The incentive was aimed at employees who were at least age 55 with five years or more of consecutive service to the district. PARS identified around 1,900 employees who were eligible for the retirement incentive.

 Those who enrolled agreed to resign from their positions by the end of the 2025-26 school year and will receive an equivalent of 80% of their final pay through a tax-qualified annuity.

The district will be paying $9,449,003 each July for next five years, which includes the annuity and fees from PARS. Retirees are expected to receive their payments starting August 2026. 

Some Fresno Unified retirees might lose access to Community hospitals

The Fresno Unified Board of Education approved an agreement with insurance provider Aetna to maintain medical coverage for approximately 6,200 retirees and dependents, despite ongoing negotiations between Aetna and Community Regional Medical Centers (CRMC).

If an agreement is not reached before the current contract expires on Dec. 31, CRMC would be out of network for about 1,500 retirees on Medicare who see a primary care doctor at the hospital.

While only around a quarter of retirees may be impacted by the ongoing negotiations between Aetna and CRMC, Jensen explained to the board that the other 75% of retirees will not be impacted by the negotiations and said that approving coverage would prevent a disruption of services.

Moreover, Jensen said that some stipulations in the district’s agreement could allow it to cancel its contract with Aetna if negotiations go south.
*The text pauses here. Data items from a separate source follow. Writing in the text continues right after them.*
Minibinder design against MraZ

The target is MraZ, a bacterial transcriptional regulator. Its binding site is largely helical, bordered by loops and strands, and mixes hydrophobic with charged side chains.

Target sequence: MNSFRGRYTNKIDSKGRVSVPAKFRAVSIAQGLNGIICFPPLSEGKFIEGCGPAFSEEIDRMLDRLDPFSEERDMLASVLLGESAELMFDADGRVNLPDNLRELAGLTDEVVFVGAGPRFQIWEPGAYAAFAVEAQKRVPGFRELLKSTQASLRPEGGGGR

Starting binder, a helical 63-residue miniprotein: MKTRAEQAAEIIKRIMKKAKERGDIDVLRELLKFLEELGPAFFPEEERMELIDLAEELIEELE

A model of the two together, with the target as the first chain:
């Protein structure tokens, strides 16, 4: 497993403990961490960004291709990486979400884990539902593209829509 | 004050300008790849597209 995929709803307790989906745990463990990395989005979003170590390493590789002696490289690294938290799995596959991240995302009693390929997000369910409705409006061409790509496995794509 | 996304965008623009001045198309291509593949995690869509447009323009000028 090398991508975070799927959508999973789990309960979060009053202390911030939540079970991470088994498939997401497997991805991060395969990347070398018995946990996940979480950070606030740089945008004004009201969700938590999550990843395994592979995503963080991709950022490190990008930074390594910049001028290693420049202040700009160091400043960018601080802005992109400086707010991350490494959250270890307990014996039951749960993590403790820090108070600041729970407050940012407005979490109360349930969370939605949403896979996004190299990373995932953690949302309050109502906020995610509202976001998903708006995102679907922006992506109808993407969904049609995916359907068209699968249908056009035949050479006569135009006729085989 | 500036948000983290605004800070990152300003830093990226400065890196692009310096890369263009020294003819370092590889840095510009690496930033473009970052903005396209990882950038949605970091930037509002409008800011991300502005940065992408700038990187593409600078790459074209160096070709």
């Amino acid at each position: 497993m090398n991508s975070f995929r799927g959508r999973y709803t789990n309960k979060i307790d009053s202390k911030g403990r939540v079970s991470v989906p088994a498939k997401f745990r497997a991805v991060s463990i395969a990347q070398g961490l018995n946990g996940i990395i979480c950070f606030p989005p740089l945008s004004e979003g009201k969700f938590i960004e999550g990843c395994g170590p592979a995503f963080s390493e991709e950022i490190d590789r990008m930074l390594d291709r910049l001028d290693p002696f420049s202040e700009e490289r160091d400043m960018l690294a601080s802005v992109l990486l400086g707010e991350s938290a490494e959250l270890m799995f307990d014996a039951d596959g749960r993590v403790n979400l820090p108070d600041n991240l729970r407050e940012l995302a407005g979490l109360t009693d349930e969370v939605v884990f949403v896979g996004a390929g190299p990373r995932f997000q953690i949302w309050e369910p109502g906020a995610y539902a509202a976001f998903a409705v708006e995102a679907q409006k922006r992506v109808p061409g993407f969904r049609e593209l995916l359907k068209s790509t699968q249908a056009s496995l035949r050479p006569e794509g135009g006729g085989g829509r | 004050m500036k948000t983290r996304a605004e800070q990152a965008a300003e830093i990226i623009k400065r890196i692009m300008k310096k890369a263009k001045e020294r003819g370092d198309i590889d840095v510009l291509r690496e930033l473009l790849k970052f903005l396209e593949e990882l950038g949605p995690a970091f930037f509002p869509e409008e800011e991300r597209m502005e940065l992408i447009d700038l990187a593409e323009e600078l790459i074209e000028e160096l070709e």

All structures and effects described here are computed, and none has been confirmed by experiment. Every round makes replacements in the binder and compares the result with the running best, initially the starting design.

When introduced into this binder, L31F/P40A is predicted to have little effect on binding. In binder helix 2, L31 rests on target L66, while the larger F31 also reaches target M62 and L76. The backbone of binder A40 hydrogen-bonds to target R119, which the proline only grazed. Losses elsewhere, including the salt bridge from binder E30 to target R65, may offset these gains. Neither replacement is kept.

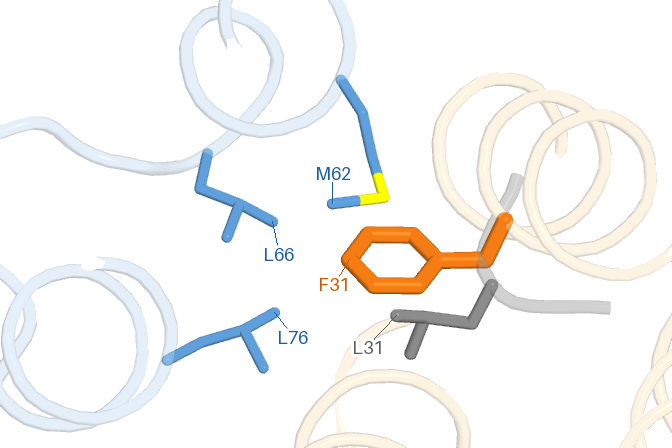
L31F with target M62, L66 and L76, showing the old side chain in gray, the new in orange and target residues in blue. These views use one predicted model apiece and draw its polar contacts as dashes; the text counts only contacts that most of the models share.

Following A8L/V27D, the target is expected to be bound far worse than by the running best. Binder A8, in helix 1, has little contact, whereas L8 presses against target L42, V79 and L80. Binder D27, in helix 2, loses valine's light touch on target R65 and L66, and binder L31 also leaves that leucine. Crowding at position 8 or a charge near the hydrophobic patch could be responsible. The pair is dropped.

One of those stipulations is if Aetna isn’t able to maintain coverage with a major hospital in the area.

However, if the district were to cancel its contract with Aetna, Jensen said it would disrupt coverage for all retirees and take six months for a complete transfer to a new provider, which he described as a last resort if an agreement between Aetna and CRMC is not met.

FUSD Board approves student transfer to Massachusetts education facility

At Wednesday’s meeting, multiple board members discussed the district’s transfer of a student to the Judge Rotenberg Education Center (JREC) that will cost the district over $500,000.

According to Patrick Morrison, executive director of the district’s special education department, the high cost comes from a need to monitor the student 24 hours a day along with one-on-one support.

“I’ve been involved with this case for about seven years now,” Morrison said. “I do truly believe that this placement is the best opportunity for this student to gain the skills necessary to live a long and healthy life.”

Located in Canton, Massachusetts, the JREC has faced scrutiny due to its use of a device known as the graduated electronic decelerator.

Invented by the center’s founder, Matthew Israel, the device delivers electric shocks and is used at the center for behavior modification. The center has also been reported to use food and sensory deprivation, restraints and solitary confinement as part of its therapy methods. 

According to chief academic officer Carlos Castillo, the district’s contract with the center specifically outlines that the controversial therapy methods will not be used on the student, and stressed that the center was chosen because of the severity of the student’s needs.

“I want to assure the board that staff is aware, but also that the need was very, very extreme for the student,” Castillo said during the meeting.

“We do feel the student is in a safe place, and we’ve already seen some preliminary data that shows promise as to how the student is doing now compared to when they went in,” Castillo added.

Morrison also explained to the board that this is the second historical placement by the district. As required by law, the district checks in with the student four times a year through confidential phone calls and physically visits the facility at least once a year.